Work required:
Retype each entry exactly as written, and keep the pictures out of the copy.

Stored entries:
=== Begin Enclosure ===

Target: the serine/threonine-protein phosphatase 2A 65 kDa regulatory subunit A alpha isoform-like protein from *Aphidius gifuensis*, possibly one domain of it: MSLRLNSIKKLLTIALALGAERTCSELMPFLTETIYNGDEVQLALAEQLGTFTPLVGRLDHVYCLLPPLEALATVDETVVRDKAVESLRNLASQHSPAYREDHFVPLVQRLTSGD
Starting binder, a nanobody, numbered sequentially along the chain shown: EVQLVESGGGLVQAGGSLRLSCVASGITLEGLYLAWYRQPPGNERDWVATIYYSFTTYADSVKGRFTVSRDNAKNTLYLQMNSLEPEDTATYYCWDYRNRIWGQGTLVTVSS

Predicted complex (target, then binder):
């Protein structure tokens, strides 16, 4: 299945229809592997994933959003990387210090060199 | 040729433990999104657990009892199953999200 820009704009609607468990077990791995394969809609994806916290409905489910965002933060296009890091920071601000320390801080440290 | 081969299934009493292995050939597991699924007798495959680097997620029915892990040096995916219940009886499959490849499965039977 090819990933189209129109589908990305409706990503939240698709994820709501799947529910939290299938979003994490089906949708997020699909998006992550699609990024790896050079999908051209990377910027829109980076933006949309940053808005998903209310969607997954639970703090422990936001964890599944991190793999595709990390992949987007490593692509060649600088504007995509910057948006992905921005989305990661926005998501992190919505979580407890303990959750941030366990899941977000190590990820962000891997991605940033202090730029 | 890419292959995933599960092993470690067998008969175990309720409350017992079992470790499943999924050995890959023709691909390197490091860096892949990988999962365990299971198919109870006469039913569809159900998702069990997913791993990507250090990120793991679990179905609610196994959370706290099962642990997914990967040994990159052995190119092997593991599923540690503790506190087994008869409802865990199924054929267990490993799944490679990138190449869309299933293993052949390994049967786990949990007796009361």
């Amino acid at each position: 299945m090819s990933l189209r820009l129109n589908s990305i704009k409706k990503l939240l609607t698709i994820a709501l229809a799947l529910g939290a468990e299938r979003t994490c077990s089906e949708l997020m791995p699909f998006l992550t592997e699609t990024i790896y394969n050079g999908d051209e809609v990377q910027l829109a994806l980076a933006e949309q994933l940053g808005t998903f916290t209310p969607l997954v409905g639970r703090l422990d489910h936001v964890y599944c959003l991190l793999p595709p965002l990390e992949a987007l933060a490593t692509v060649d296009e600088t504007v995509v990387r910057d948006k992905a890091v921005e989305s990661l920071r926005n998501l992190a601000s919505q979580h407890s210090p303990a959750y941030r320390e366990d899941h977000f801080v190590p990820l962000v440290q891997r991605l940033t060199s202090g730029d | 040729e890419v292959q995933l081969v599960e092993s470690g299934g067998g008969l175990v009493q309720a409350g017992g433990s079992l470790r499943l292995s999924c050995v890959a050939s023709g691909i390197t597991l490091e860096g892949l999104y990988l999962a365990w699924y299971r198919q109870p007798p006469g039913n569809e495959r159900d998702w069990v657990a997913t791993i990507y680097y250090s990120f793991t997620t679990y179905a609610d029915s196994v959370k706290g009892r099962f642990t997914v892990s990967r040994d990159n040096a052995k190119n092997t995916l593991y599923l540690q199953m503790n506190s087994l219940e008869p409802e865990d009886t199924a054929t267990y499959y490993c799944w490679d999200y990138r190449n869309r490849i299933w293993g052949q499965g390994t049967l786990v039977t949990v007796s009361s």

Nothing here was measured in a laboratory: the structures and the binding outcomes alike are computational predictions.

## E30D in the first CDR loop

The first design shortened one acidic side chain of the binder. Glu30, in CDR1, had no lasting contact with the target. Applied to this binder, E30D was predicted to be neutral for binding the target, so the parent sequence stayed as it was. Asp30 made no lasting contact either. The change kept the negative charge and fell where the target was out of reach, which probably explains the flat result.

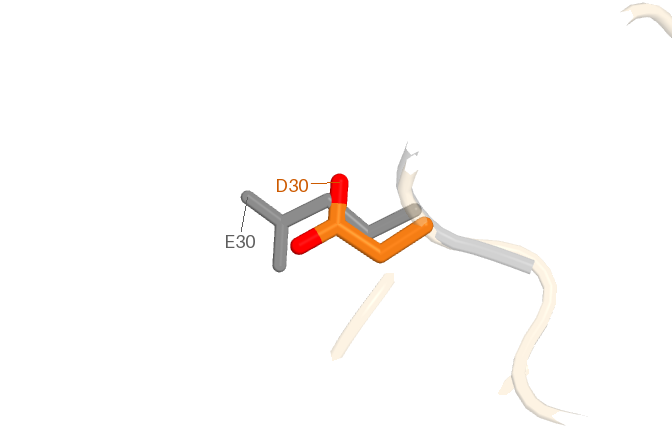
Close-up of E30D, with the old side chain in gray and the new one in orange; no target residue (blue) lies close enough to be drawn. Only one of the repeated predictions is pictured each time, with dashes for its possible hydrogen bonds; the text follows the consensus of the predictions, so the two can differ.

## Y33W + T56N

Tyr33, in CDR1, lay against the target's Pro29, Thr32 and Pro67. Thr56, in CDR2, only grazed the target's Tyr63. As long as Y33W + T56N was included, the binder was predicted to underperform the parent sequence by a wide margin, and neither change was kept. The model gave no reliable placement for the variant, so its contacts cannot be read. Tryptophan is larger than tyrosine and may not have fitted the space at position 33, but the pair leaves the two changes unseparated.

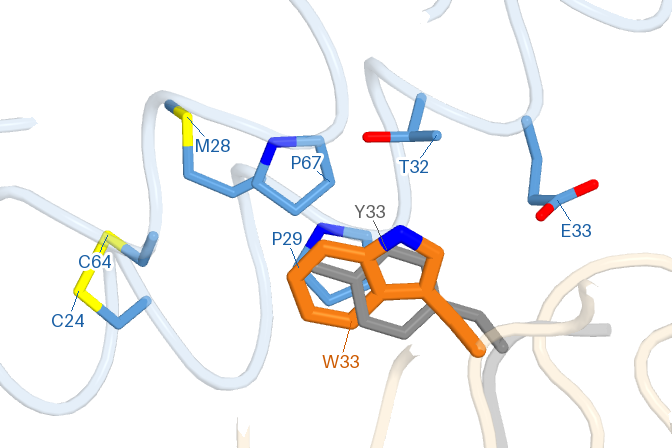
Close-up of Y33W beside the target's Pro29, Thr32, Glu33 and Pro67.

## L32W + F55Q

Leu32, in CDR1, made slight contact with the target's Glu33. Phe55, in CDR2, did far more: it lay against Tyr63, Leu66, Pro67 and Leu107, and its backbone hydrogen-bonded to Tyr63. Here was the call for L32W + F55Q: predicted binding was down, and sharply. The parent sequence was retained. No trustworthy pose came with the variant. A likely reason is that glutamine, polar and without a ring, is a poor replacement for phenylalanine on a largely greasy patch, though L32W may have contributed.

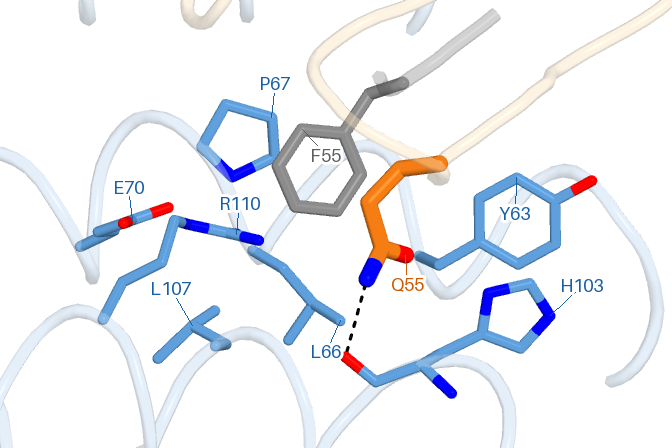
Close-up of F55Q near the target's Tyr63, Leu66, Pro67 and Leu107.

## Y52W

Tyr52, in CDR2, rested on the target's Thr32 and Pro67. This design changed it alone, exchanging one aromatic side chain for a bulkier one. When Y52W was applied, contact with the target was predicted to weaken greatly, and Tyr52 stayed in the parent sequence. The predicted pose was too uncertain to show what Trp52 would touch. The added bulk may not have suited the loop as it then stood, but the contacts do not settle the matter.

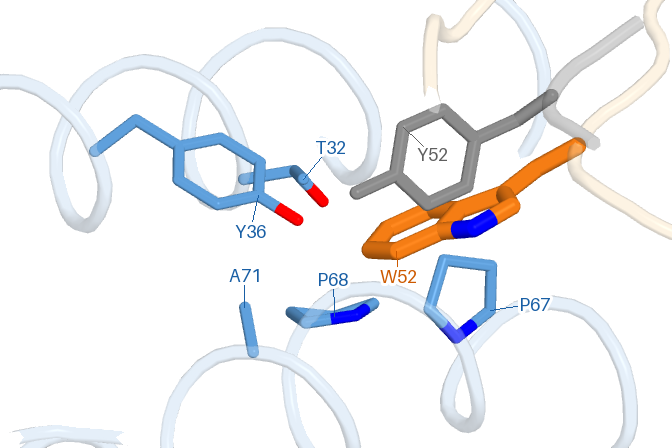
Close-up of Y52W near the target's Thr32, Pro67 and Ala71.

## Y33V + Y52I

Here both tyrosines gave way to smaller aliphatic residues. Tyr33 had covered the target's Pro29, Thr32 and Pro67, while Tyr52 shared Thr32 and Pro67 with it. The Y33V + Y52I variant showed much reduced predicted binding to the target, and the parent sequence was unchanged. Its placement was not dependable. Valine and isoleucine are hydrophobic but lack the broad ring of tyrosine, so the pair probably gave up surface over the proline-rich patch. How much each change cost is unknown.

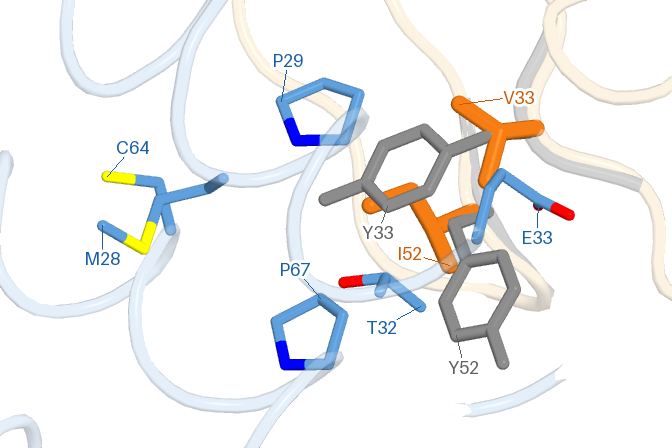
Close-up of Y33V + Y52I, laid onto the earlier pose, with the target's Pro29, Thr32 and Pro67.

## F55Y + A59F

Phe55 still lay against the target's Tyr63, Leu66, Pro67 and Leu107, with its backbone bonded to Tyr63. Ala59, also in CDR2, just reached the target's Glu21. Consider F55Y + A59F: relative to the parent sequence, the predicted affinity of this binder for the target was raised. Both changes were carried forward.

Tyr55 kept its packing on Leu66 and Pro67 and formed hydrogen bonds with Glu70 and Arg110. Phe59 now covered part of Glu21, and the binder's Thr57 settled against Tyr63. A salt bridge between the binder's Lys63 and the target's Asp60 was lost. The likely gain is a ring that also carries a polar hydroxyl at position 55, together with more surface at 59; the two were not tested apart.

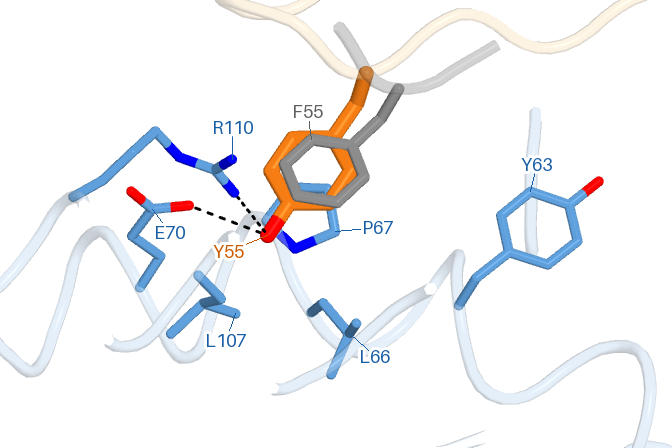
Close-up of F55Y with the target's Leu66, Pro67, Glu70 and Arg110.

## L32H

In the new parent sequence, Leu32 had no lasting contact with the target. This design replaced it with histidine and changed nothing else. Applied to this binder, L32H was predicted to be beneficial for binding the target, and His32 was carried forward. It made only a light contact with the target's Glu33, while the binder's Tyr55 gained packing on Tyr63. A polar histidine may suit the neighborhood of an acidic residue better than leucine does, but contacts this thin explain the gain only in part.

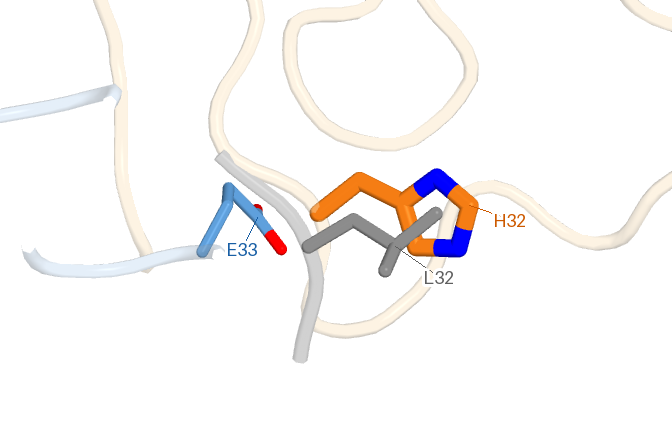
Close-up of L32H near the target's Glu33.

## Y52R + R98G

=== End Enclosure ===

Task output:
Target: the serine/threonine-protein phosphatase 2A 65 kDa regulatory subunit A alpha isoform-like protein from *Aphidius gifuensis*, possibly one domain of it: MSLRLNSIKKLLTIALALGAERTCSELMPFLTETIYNGDEVQLALAEQLGTFTPLVGRLDHVYCLLPPLEALATVDETVVRDKAVESLRNLASQHSPAYREDHFVPLVQRLTSGD
Starting binder, a nanobody, numbered sequentially along the chain shown: EVQLVESGGGLVQAGGSLRLSCVASGITLEGLYLAWYRQPPGNERDWVATIYYSFTTYADSVKGRFTVSRDNAKNTLYLQMNSLEPEDTATYYCWDYRNRIWGQGTLVTVSS

Predicted complex (target, then binder):
């Protein structure tokens, strides 16, 4: 299945229809592997994933959003990387210090060199 | 040729433990999104657990009892199953999200 820009704009609607468990077990791995394969809609994806916290409905489910965002933060296009890091920071601000320390801080440290 | 081969299934009493292995050939597991699924007798495959680097997620029915892990040096995916219940009886499959490849499965039977 090819990933189209129109589908990305409706990503939240698709994820709501799947529910939290299938979003994490089906949708997020699909998006992550699609990024790896050079999908051209990377910027829109980076933006949309940053808005998903209310969607997954639970703090422990936001964890599944991190793999595709990390992949987007490593692509060649600088504007995509910057948006992905921005989305990661926005998501992190919505979580407890303990959750941030366990899941977000190590990820962000891997991605940033202090730029 | 890419292959995933599960092993470690067998008969175990309720409350017992079992470790499943999924050995890959023709691909390197490091860096892949990988999962365990299971198919109870006469039913569809159900998702069990997913791993990507250090990120793991679990179905609610196994959370706290099962642990997914990967040994990159052995190119092997593991599923540690503790506190087994008869409802865990199924054929267990490993799944490679990138190449869309299933293993052949390994049967786990949990007796009361």
């Amino acid at each position: 299945m090819s990933l189209r820009l129109n589908s990305i704009k409706k990503l939240l609607t698709i994820a709501l229809a799947l529910g939290a468990e299938r979003t994490c077990s089906e949708l997020m791995p699909f998006l992550t592997e699609t990024i790896y394969n050079g999908d051209e809609v990377q910027l829109a994806l980076a933006e949309q994933l940053g808005t998903f916290t209310p969607l997954v409905g639970r703090l422990d489910h936001v964890y599944c959003l991190l793999p595709p965002l990390e992949a987007l933060a490593t692509v060649d296009e600088t504007v995509v990387r910057d948006k992905a890091v921005e989305s990661l920071r926005n998501l992190a601000s919505q979580h407890s210090p303990a959750y941030r320390e366990d899941h977000f801080v190590p990820l962000v440290q891997r991605l940033t060199s202090g730029d | 040729e890419v292959q995933l081969v599960e092993s470690g299934g067998g008969l175990v009493q309720a409350g017992g433990s079992l470790r499943l292995s999924c050995v890959a050939s023709g691909i390197t597991l490091e860096g892949l999104y990988l999962a365990w699924y299971r198919q109870p007798p006469g039913n569809e495959r159900d998702w069990v657990a997913t791993i990507y680097y250090s990120f793991t997620t679990y179905a609610d029915s196994v959370k706290g009892r099962f642990t997914v892990s990967r040994d990159n040096a052995k190119n092997t995916l593991y599923l540690q199953m503790n506190s087994l219940e008869p409802e865990d009886t199924a054929t267990y499959y490993c799944w490679d999200y990138r190449n869309r490849i299933w293993g052949q499965g390994t049967l786990v039977t949990v007796s009361s």

Nothing here was measured in a laboratory: the structures and the binding outcomes alike are computational predictions.

## E30D in the first CDR loop

The first design shortened one acidic side chain of the binder. Glu30, in CDR1, had no lasting contact with the target. Applied to this binder, E30D was predicted to be neutral for binding the target, so the parent sequence stayed as it was. Asp30 made no lasting contact either. The change kept the negative charge and fell where the target was out of reach, which probably explains the flat result.

Close-up of E30D, with the old side chain in gray and the new one in orange; no target residue (blue) lies close enough to be drawn. Only one of the repeated predictions is pictured each time, with dashes for its possible hydrogen bonds; the text follows the consensus of the predictions, so the two can differ.

## Y33W + T56N

Tyr33, in CDR1, lay against the target's Pro29, Thr32 and Pro67. Thr56, in CDR2, only grazed the target's Tyr63. As long as Y33W + T56N was included, the binder was predicted to underperform the parent sequence by a wide margin, and neither change was kept. The model gave no reliable placement for the variant, so its contacts cannot be read. Tryptophan is larger than tyrosine and may not have fitted the space at position 33, but the pair leaves the two changes unseparated.

Close-up of Y33W beside the target's Pro29, Thr32, Glu33 and Pro67.

## L32W + F55Q

Leu32, in CDR1, made slight contact with the target's Glu33. Phe55, in CDR2, did far more: it lay against Tyr63, Leu66, Pro67 and Leu107, and its backbone hydrogen-bonded to Tyr63. Here was the call for L32W + F55Q: predicted binding was down, and sharply. The parent sequence was retained. No trustworthy pose came with the variant. A likely reason is that glutamine, polar and without a ring, is a poor replacement for phenylalanine on a largely greasy patch, though L32W may have contributed.

Close-up of F55Q near the target's Tyr63, Leu66, Pro67 and Leu107.

## Y52W

Tyr52, in CDR2, rested on the target's Thr32 and Pro67. This design changed it alone, exchanging one aromatic side chain for a bulkier one. When Y52W was applied, contact with the target was predicted to weaken greatly, and Tyr52 stayed in the parent sequence. The predicted pose was too uncertain to show what Trp52 would touch. The added bulk may not have suited the loop as it then stood, but the contacts do not settle the matter.

Close-up of Y52W near the target's Thr32, Pro67 and Ala71.

## Y33V + Y52I

Here both tyrosines gave way to smaller aliphatic residues. Tyr33 had covered the target's Pro29, Thr32 and Pro67, while Tyr52 shared Thr32 and Pro67 with it. The Y33V + Y52I variant showed much reduced predicted binding to the target, and the parent sequence was unchanged. Its placement was not dependable. Valine and isoleucine are hydrophobic but lack the broad ring of tyrosine, so the pair probably gave up surface over the proline-rich patch. How much each change cost is unknown.

Close-up of Y33V + Y52I, laid onto the earlier pose, with the target's Pro29, Thr32 and Pro67.

## F55Y + A59F

Phe55 still lay against the target's Tyr63, Leu66, Pro67 and Leu107, with its backbone bonded to Tyr63. Ala59, also in CDR2, just reached the target's Glu21. Consider F55Y + A59F: relative to the parent sequence, the predicted affinity of this binder for the target was raised. Both changes were carried forward.

Tyr55 kept its packing on Leu66 and Pro67 and formed hydrogen bonds with Glu70 and Arg110. Phe59 now covered part of Glu21, and the binder's Thr57 settled against Tyr63. A salt bridge between the binder's Lys63 and the target's Asp60 was lost. The likely gain is a ring that also carries a polar hydroxyl at position 55, together with more surface at 59; the two were not tested apart.

Close-up of F55Y with the target's Leu66, Pro67, Glu70 and Arg110.

## L32H

In the new parent sequence, Leu32 had no lasting contact with the target. This design replaced it with histidine and changed nothing else. Applied to this binder, L32H was predicted to be beneficial for binding the target, and His32 was carried forward. It made only a light contact with the target's Glu33, while the binder's Tyr55 gained packing on Tyr63. A polar histidine may suit the neighborhood of an acidic residue better than leucine does, but contacts this thin explain the gain only in part.

Close-up of L32H near the target's Glu33.

## Y52R + R98G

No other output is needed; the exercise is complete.